• _About this exercise_
Each line of the entries that contains the word "makes" adds one. Reply with the resulting number only.
++++ Dataset ++++
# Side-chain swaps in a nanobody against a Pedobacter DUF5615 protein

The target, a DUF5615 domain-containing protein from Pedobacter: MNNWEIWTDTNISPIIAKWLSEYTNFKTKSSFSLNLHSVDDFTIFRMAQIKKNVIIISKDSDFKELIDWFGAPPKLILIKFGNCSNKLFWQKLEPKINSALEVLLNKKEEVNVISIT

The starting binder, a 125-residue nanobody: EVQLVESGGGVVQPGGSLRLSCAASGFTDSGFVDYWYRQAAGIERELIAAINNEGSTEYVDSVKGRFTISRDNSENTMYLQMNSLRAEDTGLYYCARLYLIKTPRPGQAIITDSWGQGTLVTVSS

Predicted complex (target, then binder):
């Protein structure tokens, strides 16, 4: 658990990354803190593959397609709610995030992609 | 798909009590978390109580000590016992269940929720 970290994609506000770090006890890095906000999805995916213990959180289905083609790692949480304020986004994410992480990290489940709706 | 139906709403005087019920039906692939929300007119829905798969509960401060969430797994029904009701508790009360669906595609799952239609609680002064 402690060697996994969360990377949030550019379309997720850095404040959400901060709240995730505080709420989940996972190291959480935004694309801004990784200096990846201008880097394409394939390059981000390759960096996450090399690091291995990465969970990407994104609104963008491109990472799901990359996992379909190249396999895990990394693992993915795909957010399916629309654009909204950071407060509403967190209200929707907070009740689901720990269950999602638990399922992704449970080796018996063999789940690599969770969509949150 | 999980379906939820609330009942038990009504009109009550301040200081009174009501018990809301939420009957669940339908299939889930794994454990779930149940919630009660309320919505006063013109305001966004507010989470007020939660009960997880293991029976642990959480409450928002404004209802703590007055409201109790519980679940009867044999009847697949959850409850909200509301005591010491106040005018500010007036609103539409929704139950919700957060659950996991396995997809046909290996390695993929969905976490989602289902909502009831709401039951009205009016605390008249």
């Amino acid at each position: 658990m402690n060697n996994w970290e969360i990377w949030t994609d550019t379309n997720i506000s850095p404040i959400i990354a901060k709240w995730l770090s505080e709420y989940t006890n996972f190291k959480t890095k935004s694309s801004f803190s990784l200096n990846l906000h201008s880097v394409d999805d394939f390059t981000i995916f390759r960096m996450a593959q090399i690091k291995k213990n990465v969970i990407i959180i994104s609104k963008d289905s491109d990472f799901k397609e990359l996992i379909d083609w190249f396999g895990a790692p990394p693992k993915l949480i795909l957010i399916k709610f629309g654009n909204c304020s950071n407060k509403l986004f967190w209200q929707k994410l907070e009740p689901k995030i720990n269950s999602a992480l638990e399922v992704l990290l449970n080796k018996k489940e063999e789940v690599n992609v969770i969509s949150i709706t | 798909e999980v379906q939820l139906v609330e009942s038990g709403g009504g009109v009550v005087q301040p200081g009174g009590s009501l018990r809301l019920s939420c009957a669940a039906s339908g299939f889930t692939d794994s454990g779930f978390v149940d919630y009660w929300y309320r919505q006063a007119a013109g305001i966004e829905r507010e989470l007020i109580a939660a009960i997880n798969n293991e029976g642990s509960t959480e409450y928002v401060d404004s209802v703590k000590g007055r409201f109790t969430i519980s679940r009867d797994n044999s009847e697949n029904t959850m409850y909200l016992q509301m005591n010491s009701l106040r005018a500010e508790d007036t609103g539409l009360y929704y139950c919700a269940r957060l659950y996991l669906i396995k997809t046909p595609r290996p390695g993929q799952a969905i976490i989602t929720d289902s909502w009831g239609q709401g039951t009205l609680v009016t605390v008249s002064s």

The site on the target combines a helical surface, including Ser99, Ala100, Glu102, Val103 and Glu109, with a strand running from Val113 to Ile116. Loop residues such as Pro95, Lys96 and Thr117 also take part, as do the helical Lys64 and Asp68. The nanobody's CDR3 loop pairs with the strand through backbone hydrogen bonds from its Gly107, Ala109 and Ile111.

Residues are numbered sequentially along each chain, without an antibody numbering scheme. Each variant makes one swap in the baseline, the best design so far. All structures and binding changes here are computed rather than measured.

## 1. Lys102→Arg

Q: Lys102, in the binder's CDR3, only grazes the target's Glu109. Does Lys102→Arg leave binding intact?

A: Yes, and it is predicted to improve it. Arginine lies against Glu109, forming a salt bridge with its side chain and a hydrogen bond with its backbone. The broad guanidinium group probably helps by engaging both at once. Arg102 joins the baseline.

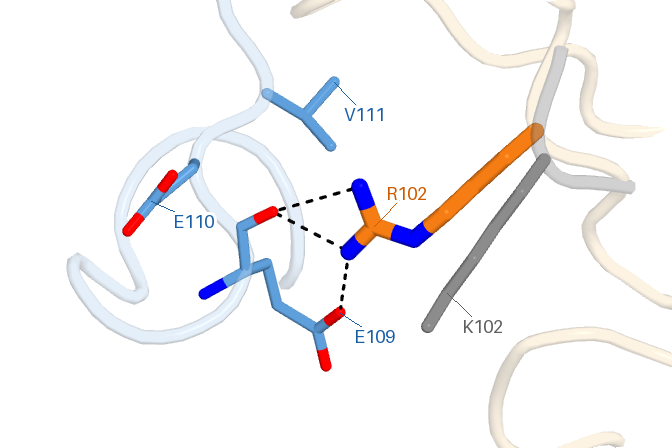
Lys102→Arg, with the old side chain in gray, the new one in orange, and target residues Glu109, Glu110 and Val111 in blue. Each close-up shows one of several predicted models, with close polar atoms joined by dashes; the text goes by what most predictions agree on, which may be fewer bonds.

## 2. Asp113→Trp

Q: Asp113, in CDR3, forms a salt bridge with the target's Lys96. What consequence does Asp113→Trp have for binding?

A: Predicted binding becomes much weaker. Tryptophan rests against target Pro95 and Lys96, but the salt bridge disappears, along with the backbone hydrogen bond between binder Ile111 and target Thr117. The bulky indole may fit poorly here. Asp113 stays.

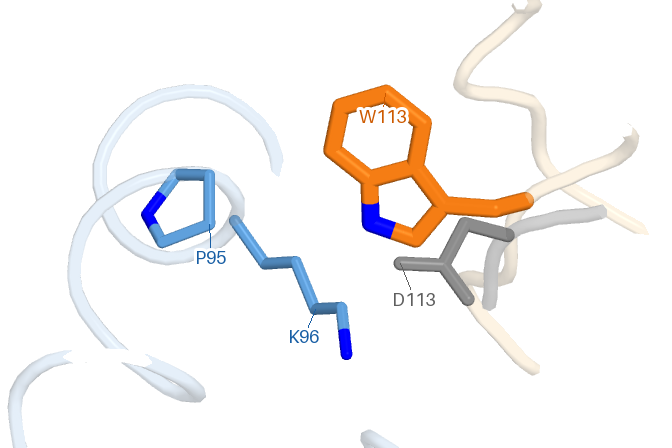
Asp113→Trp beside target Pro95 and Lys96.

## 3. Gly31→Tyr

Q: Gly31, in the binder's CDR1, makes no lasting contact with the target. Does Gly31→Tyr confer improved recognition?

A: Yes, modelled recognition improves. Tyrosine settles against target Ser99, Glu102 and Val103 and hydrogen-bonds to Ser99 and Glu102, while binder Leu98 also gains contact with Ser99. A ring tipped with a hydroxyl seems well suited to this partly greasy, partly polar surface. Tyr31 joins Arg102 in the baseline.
++++
• _Answer to this task_
2